*** GIVEN DATA Section Begins ***

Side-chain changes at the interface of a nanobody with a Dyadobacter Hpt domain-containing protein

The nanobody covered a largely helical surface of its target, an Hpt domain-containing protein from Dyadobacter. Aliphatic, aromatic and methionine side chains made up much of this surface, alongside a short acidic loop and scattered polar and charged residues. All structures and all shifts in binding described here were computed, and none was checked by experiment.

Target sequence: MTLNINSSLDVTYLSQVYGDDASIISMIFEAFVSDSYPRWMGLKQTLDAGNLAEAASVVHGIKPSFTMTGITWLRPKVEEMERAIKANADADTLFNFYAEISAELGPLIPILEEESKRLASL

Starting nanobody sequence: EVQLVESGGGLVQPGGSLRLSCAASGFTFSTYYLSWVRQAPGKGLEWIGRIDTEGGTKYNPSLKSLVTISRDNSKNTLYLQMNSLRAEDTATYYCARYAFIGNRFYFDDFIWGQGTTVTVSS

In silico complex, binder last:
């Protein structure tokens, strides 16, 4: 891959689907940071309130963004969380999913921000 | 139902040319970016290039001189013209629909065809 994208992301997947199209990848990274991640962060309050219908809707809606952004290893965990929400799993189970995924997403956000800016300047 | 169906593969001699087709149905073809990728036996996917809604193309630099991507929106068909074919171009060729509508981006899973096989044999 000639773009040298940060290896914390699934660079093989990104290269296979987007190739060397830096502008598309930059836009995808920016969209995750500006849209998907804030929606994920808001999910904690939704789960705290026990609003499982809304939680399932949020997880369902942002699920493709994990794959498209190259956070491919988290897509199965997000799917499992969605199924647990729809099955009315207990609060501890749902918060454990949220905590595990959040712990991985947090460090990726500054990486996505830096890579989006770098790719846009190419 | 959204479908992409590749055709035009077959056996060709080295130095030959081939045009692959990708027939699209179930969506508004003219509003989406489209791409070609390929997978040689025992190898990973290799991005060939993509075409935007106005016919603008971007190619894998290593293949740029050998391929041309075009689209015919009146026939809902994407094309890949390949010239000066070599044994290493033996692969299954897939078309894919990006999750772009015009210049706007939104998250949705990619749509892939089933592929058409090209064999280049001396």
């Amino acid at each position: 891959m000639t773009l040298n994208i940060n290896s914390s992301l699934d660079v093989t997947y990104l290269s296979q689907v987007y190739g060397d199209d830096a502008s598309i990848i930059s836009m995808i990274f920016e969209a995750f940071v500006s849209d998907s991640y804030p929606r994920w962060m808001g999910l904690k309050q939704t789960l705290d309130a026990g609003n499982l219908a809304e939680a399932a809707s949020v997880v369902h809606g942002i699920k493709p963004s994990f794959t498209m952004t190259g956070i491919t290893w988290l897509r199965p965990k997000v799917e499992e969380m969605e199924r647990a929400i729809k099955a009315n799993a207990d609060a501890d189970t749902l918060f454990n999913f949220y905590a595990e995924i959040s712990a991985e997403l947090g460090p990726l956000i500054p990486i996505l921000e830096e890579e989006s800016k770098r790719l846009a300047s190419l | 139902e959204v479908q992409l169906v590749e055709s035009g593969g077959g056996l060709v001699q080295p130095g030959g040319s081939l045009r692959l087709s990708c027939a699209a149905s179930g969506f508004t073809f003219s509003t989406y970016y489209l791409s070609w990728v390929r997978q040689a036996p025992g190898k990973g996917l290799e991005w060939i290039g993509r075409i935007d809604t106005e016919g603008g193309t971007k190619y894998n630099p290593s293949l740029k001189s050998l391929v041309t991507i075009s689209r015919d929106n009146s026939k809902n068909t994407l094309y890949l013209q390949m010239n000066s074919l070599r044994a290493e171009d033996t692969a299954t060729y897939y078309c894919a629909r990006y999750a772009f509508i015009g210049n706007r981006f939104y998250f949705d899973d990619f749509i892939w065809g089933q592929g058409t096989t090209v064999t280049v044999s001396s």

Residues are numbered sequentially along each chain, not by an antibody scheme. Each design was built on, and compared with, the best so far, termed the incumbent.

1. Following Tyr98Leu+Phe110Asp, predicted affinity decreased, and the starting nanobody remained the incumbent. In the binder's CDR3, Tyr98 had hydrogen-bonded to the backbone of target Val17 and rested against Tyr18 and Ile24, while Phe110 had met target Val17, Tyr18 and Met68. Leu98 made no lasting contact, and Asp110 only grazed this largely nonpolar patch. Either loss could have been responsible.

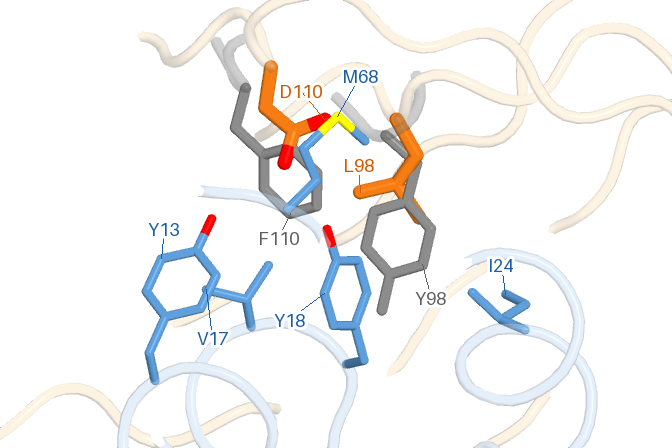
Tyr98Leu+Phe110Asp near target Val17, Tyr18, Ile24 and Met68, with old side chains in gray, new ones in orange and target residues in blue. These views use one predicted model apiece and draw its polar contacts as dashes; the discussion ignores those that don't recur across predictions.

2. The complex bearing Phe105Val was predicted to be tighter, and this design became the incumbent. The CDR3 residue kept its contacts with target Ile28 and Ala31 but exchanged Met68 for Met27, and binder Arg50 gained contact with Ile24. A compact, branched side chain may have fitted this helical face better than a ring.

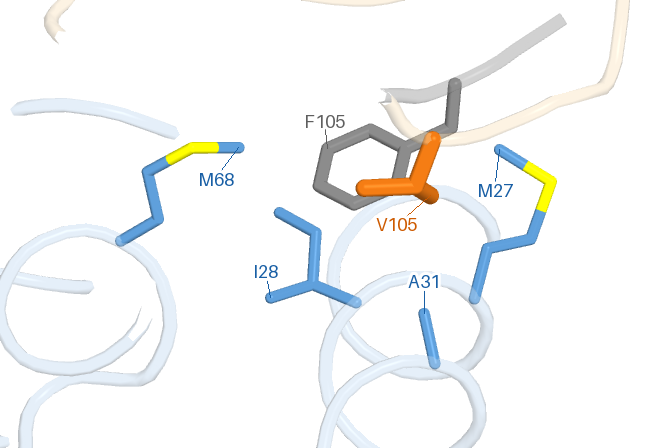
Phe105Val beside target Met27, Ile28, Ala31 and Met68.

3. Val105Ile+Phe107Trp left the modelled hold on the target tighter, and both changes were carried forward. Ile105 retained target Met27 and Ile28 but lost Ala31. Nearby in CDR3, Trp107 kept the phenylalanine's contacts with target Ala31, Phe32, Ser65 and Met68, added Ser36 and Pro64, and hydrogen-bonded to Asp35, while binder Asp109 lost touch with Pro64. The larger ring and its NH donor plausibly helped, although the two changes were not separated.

*** GIVEN DATA Section Ends ***

ACTION ITEM> Only a number is needed here: the count of lines above that hold the string "kept".

TASK OUTPUT> 2